(Dataset records)
┄┄┄┄┄┄┄┄┄┄

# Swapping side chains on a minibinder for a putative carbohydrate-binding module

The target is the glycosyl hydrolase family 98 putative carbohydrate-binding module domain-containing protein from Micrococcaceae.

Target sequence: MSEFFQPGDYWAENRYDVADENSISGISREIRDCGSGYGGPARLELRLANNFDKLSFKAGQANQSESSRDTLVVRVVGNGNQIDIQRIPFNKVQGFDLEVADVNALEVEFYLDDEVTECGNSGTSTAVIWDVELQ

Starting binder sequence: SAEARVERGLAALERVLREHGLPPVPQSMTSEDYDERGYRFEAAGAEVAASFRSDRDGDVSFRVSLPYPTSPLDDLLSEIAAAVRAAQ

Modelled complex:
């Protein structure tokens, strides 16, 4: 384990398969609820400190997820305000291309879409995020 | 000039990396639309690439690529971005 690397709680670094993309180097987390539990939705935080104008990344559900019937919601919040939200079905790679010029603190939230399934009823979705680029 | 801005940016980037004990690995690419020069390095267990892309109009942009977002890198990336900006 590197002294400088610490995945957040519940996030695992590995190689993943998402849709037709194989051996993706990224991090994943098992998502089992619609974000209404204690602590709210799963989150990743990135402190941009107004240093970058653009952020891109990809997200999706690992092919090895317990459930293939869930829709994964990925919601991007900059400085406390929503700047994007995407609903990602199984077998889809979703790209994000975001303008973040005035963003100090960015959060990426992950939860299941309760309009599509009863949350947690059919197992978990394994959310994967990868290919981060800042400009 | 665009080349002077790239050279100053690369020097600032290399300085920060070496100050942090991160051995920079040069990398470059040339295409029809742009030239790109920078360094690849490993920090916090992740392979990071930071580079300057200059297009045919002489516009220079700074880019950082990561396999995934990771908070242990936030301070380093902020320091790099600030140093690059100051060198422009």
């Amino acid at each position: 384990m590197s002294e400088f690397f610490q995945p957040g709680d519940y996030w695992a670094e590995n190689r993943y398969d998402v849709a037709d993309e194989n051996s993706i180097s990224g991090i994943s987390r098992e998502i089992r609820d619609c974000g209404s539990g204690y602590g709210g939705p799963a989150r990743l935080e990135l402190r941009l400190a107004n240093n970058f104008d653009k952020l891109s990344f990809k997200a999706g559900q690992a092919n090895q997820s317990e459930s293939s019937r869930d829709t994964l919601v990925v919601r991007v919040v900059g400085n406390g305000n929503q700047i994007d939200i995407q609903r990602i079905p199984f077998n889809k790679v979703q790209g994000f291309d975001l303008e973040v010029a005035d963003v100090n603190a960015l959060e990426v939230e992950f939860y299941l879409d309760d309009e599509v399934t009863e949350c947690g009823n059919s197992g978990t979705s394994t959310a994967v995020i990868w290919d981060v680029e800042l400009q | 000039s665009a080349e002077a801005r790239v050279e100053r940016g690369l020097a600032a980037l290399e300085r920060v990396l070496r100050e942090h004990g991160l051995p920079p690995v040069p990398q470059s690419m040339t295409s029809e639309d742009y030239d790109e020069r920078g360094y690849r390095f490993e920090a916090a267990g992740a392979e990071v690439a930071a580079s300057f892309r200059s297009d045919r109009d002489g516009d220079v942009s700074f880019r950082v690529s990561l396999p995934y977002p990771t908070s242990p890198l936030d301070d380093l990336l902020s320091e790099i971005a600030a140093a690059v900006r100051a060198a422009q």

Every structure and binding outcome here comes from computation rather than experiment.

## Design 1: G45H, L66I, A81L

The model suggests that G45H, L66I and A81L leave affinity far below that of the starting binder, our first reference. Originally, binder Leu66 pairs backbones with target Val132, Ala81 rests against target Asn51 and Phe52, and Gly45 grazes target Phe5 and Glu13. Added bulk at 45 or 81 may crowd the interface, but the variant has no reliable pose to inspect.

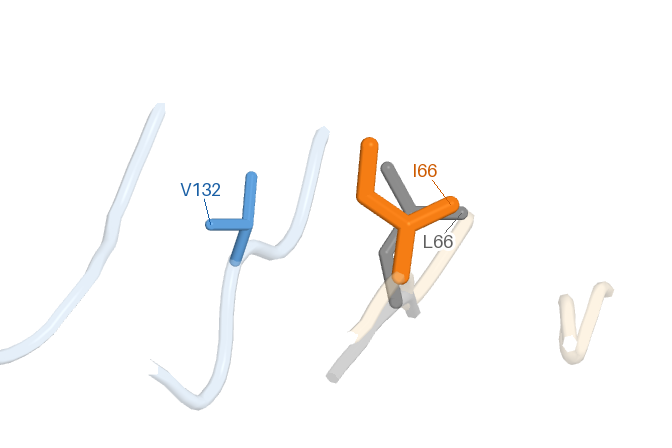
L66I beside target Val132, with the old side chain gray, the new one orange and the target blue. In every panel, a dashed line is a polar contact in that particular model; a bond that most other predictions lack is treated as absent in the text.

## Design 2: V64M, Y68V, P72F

┄┄┄┄┄┄┄┄┄┄

Your goal ▸ Wherever the string "structure" appears in a line of the records above, copy that line.

Solution for this problem ▸
């Protein structure tokens, strides 16, 4: 384990398969609820400190997820305000291309879409995020 | 000039990396639309690439690529971005 690397709680670094993309180097987390539990939705935080104008990344559900019937919601919040939200079905790679010029603190939230399934009823979705680029 | 801005940016980037004990690995690419020069390095267990892309109009942009977002890198990336900006 590197002294400088610490995945957040519940996030695992590995190689993943998402849709037709194989051996993706990224991090994943098992998502089992619609974000209404204690602590709210799963989150990743990135402190941009107004240093970058653009952020891109990809997200999706690992092919090895317990459930293939869930829709994964990925919601991007900059400085406390929503700047994007995407609903990602199984077998889809979703790209994000975001303008973040005035963003100090960015959060990426992950939860299941309760309009599509009863949350947690059919197992978990394994959310994967990868290919981060800042400009 | 665009080349002077790239050279100053690369020097600032290399300085920060070496100050942090991160051995920079040069990398470059040339295409029809742009030239790109920078360094690849490993920090916090992740392979990071930071580079300057200059297009045919002489516009220079700074880019950082990561396999995934990771908070242990936030301070380093902020320091790099600030140093690059100051060198422009």
Every structure and binding outcome here comes from computation rather than experiment.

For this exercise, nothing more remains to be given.